Guiding Self-Organizing Dynamics of Residential Choice in Cities to Reduce Traffic Congestion and Carbon Emissions
Abstract
Rapid urbanization and growing vehicle ownership exacerbate traffic congestion and prolong commute times. We examine the self-organizing dynamics of residential choice via a hypothetical home-swapping process to mitigate peak-hour traffic congestion and carbon emissions. Specifically, we analyze over 400,000 trajectories from 9 days in a major Chinese city, revealing that actual average commuting distance is approximately three times shorter than under random residential distribution, indicating significant self-organization. Notably, city-wide home swapping reduces commuting distance by 50.4%, substantially easing traffic congestion, thereby reducing carbon emissions by 77.3%. Even with the consideration of socio-demographic factors and individual needs, the reductions remain significant: 8.1%-10.3% in commuting distance and 27.4%-34.4% in carbon emissions.

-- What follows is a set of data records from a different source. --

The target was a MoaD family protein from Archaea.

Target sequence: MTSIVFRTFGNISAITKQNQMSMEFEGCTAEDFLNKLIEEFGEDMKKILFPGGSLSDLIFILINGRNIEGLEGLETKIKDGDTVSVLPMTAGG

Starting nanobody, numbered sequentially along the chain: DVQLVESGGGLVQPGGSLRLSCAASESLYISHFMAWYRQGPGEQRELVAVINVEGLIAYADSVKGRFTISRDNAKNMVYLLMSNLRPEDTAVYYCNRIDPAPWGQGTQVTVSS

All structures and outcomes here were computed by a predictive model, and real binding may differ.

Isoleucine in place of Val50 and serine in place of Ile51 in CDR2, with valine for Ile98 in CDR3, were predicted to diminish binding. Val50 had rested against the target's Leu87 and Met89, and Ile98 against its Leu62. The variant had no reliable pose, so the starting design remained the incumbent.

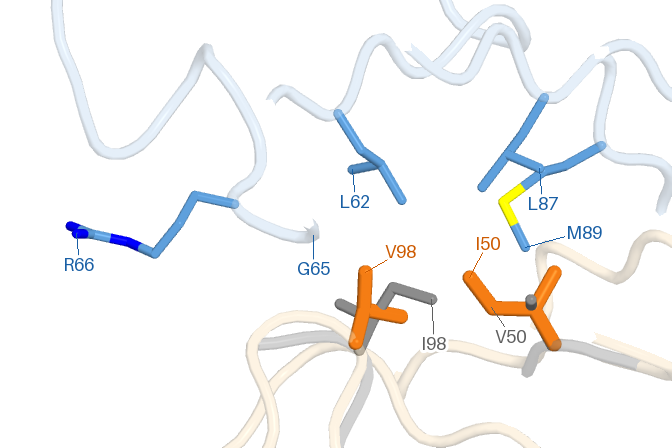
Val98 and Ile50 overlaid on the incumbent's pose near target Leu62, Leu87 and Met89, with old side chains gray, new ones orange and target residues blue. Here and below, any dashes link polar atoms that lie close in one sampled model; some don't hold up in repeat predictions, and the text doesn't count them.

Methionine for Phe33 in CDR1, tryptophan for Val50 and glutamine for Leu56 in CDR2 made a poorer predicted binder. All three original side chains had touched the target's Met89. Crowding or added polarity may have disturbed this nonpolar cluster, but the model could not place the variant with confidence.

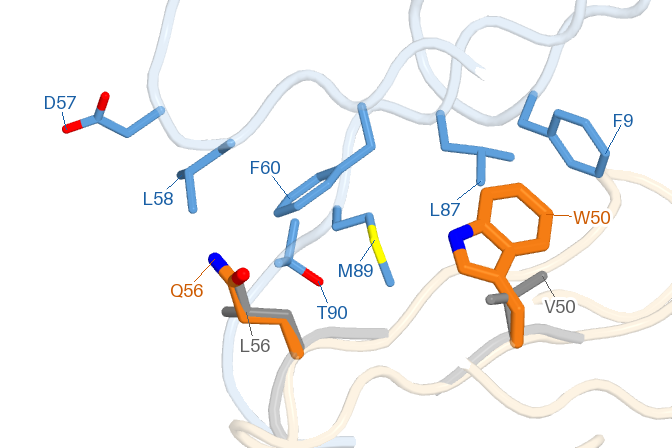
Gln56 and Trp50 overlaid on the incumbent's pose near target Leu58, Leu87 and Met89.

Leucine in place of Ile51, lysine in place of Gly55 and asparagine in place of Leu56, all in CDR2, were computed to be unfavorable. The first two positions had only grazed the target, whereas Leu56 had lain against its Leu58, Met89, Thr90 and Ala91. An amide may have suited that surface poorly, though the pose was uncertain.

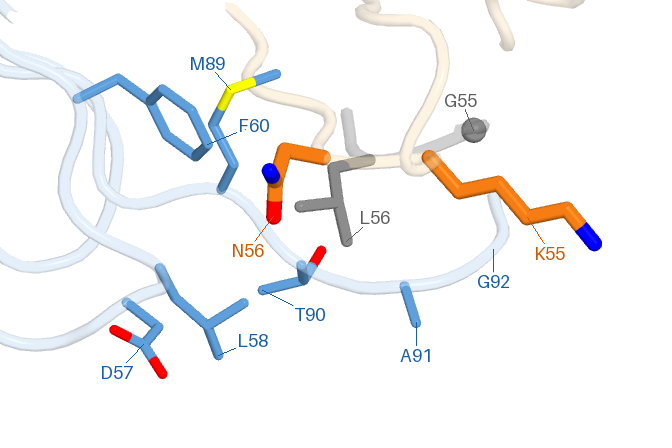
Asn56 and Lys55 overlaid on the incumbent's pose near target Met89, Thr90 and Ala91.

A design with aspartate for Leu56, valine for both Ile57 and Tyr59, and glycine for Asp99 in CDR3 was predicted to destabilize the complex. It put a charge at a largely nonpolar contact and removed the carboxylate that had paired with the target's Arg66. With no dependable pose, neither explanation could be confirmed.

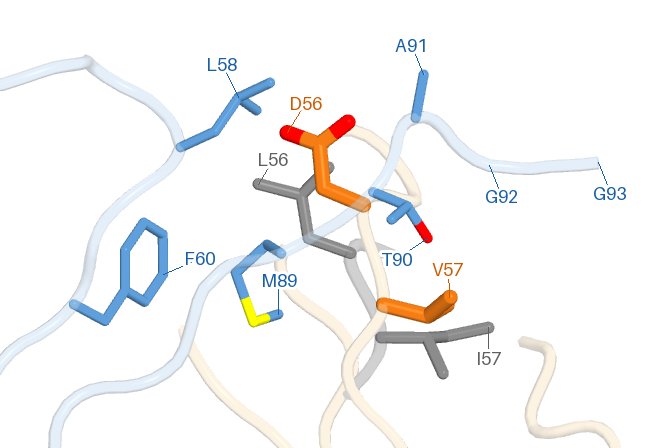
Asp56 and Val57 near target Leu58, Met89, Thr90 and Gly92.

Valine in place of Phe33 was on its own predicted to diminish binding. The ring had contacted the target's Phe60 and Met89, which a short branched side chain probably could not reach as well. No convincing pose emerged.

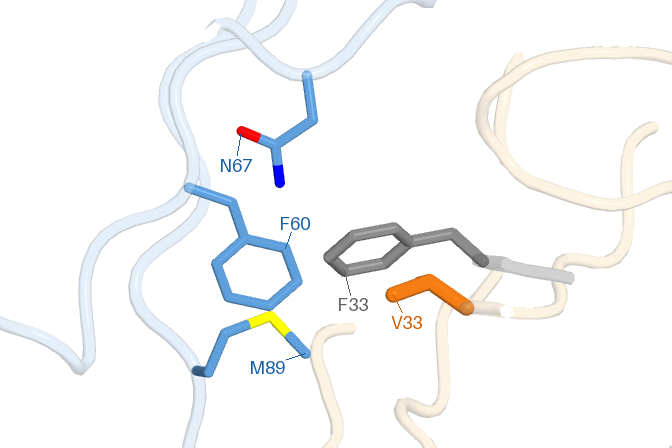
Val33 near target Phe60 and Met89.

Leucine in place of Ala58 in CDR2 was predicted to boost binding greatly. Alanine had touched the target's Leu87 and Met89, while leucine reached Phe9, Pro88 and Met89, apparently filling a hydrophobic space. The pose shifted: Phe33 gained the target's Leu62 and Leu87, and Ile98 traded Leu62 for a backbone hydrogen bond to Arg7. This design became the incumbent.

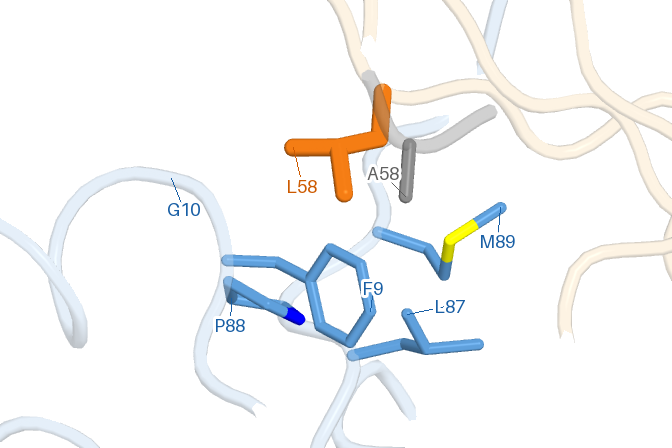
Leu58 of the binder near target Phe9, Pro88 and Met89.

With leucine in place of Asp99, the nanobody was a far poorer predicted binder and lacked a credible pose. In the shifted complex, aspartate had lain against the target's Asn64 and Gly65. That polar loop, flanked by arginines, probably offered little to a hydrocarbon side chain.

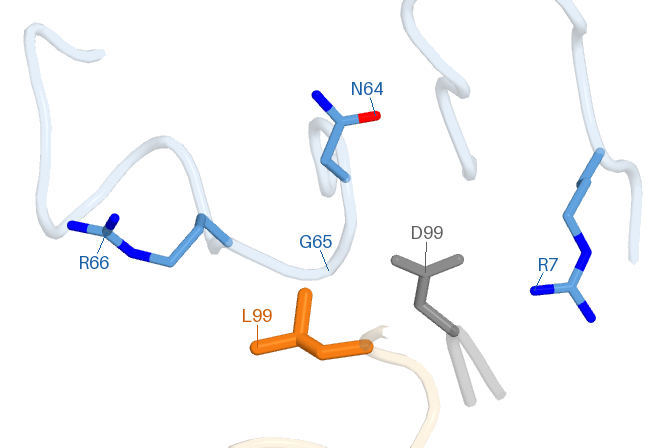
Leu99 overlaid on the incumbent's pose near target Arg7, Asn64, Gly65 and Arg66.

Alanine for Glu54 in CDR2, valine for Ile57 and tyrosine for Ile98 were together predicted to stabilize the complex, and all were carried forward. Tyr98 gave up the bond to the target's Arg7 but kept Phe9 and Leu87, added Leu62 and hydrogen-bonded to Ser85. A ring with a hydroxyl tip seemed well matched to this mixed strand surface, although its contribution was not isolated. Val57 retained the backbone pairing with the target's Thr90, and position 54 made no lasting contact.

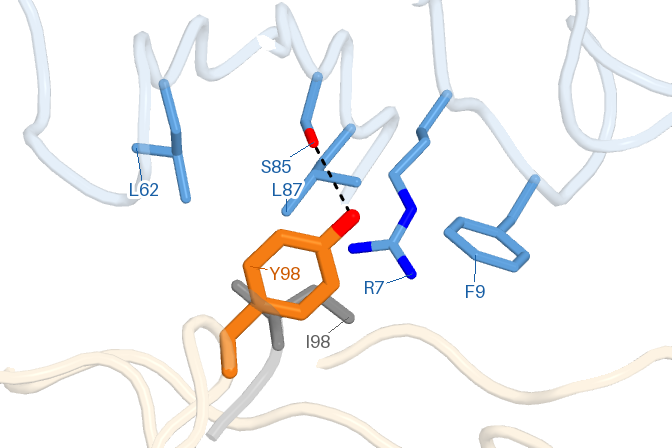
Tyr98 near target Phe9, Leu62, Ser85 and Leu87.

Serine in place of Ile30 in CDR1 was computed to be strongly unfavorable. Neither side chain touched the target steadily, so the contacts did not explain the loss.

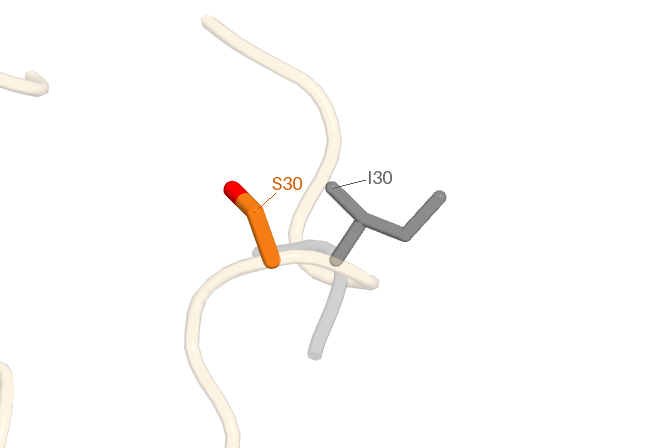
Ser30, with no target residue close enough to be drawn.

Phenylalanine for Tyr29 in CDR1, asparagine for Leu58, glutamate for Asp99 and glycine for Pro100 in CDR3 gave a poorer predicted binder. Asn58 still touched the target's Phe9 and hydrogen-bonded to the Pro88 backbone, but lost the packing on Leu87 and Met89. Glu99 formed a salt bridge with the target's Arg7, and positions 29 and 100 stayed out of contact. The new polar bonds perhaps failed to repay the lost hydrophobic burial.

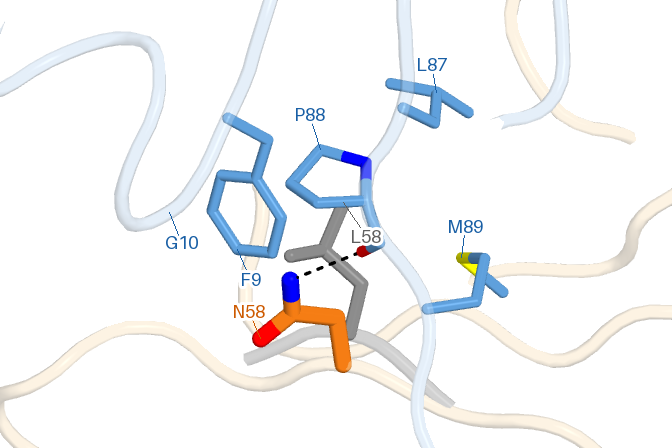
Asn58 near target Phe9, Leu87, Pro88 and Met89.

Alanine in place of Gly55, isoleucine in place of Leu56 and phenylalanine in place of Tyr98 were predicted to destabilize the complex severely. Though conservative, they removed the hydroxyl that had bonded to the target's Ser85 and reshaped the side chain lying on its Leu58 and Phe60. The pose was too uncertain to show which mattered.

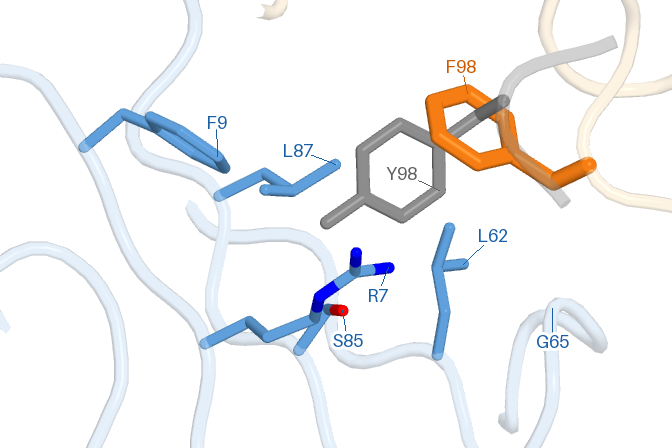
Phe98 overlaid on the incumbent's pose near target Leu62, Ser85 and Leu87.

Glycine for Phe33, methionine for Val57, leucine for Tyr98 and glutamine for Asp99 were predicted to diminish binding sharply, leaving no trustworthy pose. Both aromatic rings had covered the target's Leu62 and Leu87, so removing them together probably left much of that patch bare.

Considering the potential induction of additional non-commuting trips, the reduction in carbon emissions remains substantial. Given the primacy of distance to the city center, polycentric city layouts can enhance these benefits. For validation, we use another dataset covering China's 28 major cities to confirm these findings. Finally, we introduce a data-driven model to elucidate self-organizing dynamics of residential choice and analyze the feasibility of government coordination. These insights demonstrate that a synergistic alignment of residential choices can leverage individual and city-level benefits, effectively alleviating commuting congestion and associated emissions.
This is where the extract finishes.